### Available data
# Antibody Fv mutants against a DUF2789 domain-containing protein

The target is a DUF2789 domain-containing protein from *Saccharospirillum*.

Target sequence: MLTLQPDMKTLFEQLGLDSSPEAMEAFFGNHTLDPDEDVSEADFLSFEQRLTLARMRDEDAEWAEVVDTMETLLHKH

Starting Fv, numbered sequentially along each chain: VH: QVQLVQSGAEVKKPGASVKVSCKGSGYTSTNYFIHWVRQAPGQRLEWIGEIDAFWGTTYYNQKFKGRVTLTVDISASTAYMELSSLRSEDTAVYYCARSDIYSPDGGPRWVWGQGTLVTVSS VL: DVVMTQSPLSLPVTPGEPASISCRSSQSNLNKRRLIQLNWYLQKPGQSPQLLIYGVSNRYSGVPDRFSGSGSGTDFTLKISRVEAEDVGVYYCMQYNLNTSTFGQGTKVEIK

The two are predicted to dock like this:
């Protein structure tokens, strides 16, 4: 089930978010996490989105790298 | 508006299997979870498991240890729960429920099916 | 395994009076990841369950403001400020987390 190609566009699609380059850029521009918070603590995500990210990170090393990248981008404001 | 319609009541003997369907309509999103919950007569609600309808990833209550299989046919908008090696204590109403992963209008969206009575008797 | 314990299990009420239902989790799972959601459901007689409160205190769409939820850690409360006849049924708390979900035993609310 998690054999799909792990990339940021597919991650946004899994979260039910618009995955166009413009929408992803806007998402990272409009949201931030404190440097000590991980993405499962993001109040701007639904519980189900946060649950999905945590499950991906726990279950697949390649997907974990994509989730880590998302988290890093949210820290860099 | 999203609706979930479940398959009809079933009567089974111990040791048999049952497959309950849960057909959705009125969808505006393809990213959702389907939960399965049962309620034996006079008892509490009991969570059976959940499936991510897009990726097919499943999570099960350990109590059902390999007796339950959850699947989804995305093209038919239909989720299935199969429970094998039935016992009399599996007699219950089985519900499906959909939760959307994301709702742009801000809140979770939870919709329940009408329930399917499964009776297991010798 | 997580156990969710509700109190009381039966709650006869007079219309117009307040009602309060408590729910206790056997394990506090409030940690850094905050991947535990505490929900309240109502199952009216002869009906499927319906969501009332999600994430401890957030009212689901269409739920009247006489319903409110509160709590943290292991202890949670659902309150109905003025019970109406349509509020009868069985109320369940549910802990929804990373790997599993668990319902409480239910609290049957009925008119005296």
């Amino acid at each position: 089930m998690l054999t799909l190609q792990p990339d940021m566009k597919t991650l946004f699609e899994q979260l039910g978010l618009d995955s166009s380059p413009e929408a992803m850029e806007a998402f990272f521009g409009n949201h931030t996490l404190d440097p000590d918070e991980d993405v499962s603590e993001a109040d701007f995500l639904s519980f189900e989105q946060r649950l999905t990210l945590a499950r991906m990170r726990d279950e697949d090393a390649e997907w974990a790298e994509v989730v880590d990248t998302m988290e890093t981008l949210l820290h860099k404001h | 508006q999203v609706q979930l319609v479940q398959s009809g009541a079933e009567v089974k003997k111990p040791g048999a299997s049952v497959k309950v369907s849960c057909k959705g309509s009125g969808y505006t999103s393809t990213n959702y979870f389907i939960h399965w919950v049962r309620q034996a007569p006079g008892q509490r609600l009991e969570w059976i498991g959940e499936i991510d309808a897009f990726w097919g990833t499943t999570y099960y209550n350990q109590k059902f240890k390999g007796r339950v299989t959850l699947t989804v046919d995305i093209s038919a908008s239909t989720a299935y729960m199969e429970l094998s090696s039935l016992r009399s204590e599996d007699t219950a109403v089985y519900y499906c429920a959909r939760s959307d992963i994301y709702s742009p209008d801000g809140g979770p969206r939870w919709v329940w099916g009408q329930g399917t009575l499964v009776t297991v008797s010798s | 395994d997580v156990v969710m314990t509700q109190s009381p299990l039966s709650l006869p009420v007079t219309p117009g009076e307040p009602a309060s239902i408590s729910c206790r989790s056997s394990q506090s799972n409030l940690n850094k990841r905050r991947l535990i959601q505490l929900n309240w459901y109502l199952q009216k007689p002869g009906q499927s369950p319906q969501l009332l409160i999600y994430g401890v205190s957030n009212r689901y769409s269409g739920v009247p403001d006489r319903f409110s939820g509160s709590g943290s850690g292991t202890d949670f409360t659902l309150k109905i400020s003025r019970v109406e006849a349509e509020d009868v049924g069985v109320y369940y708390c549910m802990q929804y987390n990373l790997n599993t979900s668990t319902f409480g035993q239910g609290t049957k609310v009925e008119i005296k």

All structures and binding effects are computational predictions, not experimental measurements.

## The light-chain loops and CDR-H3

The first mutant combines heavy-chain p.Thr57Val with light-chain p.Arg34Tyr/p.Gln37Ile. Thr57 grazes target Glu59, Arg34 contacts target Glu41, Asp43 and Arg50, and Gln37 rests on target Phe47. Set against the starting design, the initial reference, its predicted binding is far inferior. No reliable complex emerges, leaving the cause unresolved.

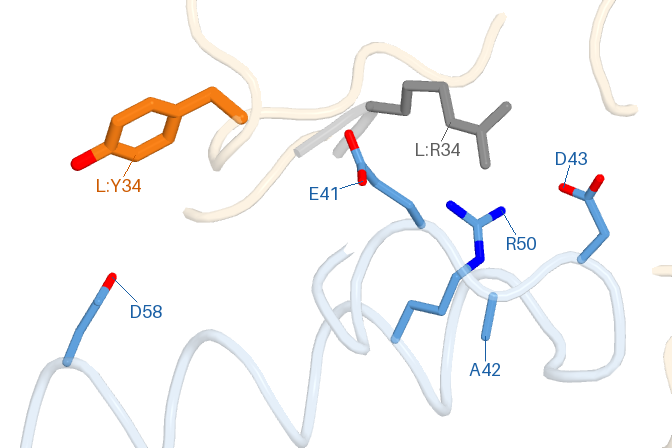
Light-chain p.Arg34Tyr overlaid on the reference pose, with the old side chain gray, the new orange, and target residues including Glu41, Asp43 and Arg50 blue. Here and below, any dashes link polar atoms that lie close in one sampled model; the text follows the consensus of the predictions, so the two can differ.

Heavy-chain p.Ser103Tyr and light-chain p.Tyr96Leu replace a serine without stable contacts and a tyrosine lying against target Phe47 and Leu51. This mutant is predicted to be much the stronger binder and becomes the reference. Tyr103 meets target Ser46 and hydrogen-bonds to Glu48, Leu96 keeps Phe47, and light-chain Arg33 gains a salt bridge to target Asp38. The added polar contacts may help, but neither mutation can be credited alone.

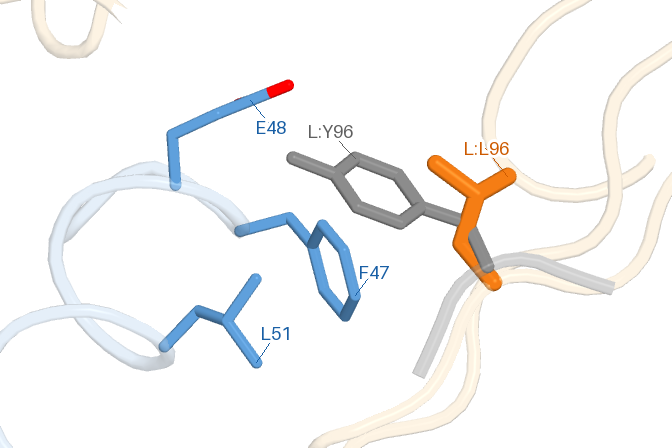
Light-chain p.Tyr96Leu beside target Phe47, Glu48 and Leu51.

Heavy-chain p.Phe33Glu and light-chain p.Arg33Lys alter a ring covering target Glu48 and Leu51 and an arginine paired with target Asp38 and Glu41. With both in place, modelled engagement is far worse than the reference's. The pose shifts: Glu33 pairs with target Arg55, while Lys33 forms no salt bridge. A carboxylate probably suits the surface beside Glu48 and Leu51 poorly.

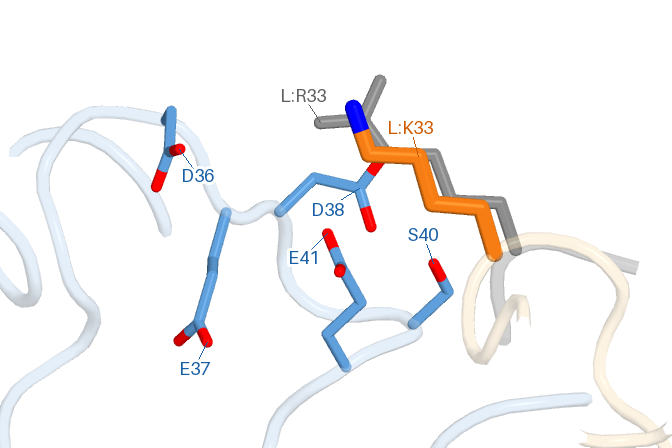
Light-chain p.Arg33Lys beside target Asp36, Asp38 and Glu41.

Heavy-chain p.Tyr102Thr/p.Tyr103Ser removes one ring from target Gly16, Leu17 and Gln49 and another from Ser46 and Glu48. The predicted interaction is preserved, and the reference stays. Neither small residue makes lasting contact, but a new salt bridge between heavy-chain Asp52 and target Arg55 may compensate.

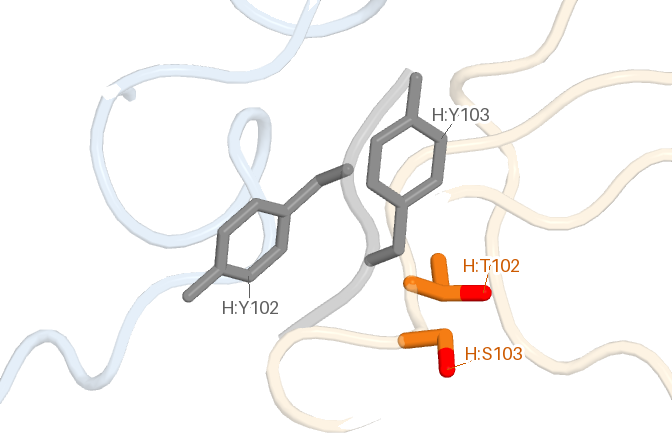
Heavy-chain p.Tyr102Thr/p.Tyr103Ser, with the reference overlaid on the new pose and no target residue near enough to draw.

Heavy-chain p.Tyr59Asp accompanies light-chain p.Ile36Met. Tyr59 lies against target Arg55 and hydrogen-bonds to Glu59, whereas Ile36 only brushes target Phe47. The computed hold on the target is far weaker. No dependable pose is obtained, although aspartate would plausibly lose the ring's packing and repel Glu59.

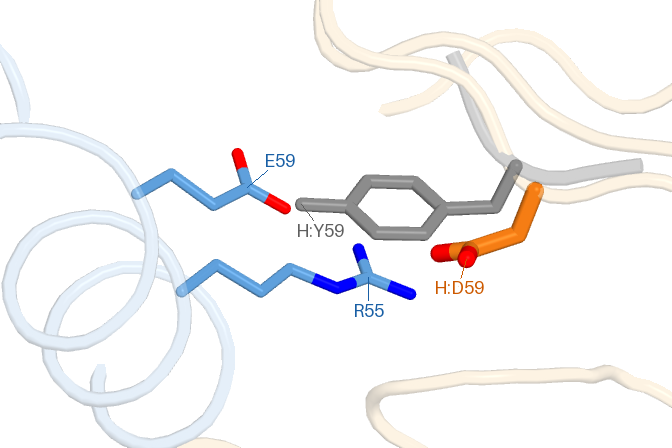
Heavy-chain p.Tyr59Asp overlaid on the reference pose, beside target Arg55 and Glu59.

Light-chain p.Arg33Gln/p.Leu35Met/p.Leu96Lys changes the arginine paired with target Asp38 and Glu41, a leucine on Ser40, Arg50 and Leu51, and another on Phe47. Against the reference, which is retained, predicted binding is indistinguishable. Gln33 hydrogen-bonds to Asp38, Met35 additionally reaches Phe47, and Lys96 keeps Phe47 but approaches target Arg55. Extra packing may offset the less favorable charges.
######
### Available data
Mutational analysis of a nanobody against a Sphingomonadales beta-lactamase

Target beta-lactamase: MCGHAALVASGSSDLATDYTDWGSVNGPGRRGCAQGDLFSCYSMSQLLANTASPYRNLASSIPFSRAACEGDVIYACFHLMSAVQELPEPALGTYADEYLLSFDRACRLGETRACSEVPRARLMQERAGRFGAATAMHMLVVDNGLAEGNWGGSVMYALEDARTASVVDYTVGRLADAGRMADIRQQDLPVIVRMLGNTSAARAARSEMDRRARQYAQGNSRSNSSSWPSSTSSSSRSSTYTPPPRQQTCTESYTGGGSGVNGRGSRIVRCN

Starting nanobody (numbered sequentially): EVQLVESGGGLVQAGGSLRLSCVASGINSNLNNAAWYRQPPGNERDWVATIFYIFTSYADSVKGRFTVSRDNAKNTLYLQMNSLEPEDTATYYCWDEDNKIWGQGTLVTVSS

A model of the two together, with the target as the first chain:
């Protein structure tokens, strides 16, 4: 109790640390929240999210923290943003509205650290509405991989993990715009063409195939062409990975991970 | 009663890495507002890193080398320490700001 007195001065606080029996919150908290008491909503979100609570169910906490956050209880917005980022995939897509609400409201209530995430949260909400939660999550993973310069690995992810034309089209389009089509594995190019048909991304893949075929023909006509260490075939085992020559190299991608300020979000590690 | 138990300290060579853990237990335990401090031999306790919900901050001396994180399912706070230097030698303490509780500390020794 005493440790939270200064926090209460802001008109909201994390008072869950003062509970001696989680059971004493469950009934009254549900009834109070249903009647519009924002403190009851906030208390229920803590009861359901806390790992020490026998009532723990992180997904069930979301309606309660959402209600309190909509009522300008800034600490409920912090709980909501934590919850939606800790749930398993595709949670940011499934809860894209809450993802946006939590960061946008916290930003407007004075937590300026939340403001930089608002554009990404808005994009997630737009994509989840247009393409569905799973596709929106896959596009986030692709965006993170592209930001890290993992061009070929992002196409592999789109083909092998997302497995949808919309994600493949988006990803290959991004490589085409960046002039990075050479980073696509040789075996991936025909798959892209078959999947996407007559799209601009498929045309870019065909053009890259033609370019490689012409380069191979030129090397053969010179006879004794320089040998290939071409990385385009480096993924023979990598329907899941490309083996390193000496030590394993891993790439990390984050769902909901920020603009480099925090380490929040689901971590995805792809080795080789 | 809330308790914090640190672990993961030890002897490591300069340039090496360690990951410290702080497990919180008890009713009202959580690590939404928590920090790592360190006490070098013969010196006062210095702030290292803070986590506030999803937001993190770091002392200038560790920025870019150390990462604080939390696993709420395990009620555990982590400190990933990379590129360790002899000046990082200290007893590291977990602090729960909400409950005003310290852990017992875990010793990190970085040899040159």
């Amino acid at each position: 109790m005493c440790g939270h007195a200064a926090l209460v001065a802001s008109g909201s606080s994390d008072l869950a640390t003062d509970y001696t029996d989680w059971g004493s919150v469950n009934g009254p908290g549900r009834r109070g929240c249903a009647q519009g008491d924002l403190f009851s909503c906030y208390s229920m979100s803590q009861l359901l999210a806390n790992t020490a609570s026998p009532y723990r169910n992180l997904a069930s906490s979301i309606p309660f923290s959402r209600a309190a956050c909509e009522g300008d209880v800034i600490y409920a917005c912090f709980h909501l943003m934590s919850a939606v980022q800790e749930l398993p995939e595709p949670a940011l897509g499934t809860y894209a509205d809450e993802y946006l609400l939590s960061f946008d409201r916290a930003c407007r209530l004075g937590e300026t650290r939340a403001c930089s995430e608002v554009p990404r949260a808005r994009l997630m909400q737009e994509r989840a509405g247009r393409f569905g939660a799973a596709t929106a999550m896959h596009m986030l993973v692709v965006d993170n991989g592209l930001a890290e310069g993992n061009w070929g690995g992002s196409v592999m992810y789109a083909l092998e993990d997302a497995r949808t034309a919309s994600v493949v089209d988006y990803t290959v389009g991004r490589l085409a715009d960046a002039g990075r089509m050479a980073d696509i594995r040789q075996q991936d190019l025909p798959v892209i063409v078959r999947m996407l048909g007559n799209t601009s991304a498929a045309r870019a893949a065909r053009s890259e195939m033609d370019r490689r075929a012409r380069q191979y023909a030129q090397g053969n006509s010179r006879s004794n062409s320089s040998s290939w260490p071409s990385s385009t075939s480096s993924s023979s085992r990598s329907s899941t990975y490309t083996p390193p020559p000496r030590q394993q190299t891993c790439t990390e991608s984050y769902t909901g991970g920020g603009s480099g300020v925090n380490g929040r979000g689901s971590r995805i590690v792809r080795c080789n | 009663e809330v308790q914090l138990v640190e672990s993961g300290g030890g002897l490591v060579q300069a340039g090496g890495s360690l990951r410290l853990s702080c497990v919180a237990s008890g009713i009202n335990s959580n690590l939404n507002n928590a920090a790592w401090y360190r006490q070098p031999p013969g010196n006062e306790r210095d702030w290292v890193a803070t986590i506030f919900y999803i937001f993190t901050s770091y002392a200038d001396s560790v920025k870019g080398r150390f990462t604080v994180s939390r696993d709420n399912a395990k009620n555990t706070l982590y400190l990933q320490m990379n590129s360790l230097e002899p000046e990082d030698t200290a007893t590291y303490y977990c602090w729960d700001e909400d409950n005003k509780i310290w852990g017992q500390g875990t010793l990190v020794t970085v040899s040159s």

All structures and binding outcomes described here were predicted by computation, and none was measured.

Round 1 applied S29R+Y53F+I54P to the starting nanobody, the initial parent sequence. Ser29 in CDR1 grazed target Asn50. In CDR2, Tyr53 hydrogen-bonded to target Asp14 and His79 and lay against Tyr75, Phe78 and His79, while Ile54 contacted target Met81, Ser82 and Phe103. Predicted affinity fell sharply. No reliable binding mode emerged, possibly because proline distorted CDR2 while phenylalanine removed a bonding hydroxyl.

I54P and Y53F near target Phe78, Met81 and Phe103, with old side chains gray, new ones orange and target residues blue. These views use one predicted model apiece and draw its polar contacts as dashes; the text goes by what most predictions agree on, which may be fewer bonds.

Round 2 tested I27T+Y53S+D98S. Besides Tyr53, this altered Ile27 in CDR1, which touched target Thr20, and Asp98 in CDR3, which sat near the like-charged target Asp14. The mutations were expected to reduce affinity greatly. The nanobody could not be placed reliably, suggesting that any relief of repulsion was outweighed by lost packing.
######
Find every line of the data that holds the string "domain", then say how many there are and nothing else.

2